Изяслав с двумя длинными мечами, выкованными русским умельцем из крепчайшей стали, в монашеской одежде, под которой была его ушкуйническая броня, встал в первые ряды Большого полка. Его мечи сверкали как молнии, около него выросла целая гора вражеских трупов, а он, как заговорённый исполин, стоял даже не раненый. Казалось, русский богатырь и мечи — одно целое. Суровое лицо Изяслава не выражало никаких чувств, он не ободрял себя криком, не уклонялся от боя. Мимо него, обтекая его, татары рвались вперёд, на Большой полк. Многие багатуры пытались с ним помериться силой, но все были повергнуты в первые же секунды боя.

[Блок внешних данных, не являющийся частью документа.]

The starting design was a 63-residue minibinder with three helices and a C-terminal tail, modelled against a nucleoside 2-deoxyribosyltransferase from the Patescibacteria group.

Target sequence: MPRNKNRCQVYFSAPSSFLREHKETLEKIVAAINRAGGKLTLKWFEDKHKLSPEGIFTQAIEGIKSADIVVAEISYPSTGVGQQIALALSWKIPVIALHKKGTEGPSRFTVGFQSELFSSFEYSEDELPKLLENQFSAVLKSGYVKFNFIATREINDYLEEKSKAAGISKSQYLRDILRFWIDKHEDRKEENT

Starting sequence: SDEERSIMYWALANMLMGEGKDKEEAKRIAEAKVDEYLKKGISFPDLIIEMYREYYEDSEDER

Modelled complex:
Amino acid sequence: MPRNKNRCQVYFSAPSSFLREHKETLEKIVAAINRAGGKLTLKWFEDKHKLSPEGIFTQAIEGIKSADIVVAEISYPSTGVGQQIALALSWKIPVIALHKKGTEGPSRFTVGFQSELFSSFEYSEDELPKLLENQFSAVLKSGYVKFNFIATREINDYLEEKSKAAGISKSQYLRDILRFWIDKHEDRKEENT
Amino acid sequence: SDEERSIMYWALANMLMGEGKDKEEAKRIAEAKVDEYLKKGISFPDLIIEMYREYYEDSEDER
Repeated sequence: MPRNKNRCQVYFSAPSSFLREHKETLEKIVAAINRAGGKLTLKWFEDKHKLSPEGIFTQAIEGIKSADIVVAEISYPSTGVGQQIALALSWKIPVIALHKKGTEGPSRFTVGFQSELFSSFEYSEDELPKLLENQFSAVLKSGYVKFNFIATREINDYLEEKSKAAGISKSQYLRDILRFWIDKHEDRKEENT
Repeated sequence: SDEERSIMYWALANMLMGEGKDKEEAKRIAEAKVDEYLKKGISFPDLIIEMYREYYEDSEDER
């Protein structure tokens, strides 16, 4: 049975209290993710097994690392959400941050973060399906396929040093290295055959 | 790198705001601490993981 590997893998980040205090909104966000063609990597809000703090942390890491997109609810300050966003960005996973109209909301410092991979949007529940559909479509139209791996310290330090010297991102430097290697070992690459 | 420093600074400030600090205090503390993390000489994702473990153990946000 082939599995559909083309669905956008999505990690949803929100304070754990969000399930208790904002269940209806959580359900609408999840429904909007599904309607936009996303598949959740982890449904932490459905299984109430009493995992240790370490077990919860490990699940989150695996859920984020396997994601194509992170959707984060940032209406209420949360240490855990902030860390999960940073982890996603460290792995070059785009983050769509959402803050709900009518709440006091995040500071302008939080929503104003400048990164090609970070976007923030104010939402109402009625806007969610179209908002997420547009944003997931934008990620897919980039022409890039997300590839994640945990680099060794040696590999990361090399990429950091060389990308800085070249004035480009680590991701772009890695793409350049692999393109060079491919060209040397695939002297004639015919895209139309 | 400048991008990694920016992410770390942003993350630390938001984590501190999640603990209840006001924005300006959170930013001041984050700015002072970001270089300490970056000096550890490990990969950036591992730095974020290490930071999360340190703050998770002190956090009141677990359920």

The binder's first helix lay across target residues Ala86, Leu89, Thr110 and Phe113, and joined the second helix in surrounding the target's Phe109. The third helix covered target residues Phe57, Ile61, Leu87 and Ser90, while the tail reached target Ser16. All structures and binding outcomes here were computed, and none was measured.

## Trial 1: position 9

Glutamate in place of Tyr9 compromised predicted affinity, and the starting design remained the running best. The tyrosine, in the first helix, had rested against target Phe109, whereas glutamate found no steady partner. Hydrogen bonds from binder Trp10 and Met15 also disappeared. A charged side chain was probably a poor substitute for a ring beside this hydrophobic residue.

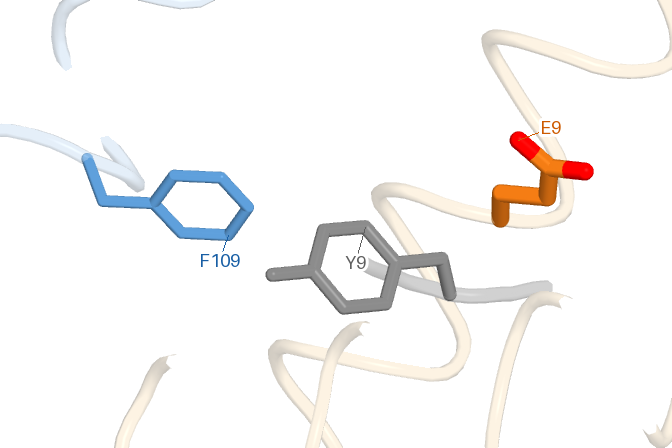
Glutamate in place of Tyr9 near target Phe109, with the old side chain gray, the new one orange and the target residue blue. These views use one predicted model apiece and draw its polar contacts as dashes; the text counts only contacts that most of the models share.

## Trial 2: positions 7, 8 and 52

Наконец копьё, со страшной силой пущенное в него татарским великаном, пробило броню, и богатырь упал. Торжествующий татарин бросился его добивать, но в роковой для себя час. Молниеносный удар меча лишил татарина сразу двух ног, и обрубок тела рухнул на землю. Изяслав, чувствуя, что слабеет от потери крови, бросился вперёд, сшиб мечом ещё одного противника, но его последний час уже пробил. Изнемогающего от раны, обессилевшего от долгой битвы, татары начали сечь саблями богатыря со всех сторон, как шакалы, набросившиеся на умирающего льва...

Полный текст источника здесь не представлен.